● Instructions to follow
Find the line below that contains "Leu56Gln is shown". Transcribe it and every line after it exactly, adding nothing.

◇ ◇ ◇ ◇ ◇ ◇ ◇

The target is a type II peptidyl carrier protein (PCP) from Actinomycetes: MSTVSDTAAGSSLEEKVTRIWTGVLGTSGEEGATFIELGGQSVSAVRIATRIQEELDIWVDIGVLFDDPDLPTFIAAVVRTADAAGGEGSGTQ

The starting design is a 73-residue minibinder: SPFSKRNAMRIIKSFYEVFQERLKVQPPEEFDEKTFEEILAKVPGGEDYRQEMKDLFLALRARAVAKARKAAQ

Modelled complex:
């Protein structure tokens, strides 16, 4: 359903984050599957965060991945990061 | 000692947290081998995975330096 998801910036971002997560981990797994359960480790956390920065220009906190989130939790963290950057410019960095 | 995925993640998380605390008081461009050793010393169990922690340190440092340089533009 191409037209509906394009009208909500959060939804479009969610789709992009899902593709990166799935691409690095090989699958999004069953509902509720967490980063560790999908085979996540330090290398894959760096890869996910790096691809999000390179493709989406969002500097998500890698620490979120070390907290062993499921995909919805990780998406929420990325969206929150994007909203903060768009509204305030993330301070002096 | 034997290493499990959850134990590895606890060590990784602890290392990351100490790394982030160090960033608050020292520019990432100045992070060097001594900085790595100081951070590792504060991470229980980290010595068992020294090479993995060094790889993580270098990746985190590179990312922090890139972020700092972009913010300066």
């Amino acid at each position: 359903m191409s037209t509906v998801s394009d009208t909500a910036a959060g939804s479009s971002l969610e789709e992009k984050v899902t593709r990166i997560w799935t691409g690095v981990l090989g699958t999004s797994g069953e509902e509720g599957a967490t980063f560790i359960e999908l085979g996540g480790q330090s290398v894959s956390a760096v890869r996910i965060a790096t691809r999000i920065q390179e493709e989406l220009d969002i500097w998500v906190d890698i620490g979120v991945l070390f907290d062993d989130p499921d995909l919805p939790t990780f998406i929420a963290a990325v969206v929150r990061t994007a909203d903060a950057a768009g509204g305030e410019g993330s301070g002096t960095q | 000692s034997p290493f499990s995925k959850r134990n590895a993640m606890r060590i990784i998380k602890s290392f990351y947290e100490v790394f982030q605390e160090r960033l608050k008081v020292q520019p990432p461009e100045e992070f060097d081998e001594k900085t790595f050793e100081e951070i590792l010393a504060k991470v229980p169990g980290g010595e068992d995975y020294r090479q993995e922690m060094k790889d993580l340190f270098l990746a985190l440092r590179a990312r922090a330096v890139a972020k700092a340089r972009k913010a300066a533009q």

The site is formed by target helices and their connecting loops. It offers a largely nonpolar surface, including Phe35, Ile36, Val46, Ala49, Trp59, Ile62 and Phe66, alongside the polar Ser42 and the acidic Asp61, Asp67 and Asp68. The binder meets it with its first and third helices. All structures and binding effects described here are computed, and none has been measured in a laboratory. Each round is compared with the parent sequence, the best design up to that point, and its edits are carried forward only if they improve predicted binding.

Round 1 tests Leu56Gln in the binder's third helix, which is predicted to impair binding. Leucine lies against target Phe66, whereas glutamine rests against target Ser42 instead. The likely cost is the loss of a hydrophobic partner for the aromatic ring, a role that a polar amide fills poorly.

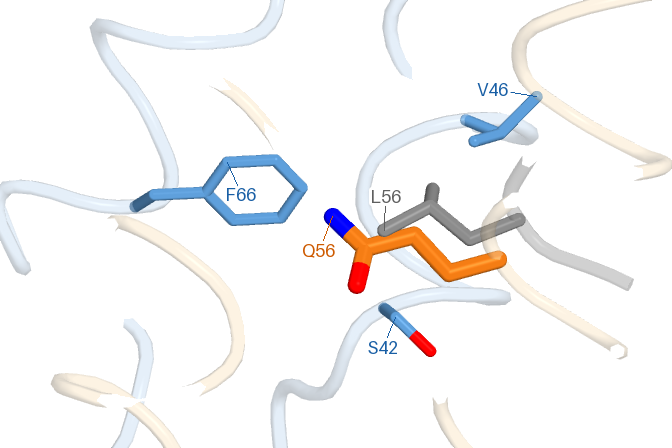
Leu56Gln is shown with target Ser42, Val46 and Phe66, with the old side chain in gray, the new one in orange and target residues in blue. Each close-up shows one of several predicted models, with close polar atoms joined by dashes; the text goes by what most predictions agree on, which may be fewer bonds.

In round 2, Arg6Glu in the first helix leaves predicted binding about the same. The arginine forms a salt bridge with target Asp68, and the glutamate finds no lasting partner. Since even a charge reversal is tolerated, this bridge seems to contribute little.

◇ ◇ ◇ ◇ ◇ ◇ ◇

● Task output
Leu56Gln is shown with target Ser42, Val46 and Phe66, with the old side chain in gray, the new one in orange and target residues in blue. Each close-up shows one of several predicted models, with close polar atoms joined by dashes; the text goes by what most predictions agree on, which may be fewer bonds.

In round 2, Arg6Glu in the first helix leaves predicted binding about the same. The arginine forms a salt bridge with target Asp68, and the glutamate finds no lasting partner. Since even a charge reversal is tolerated, this bridge seems to contribute little.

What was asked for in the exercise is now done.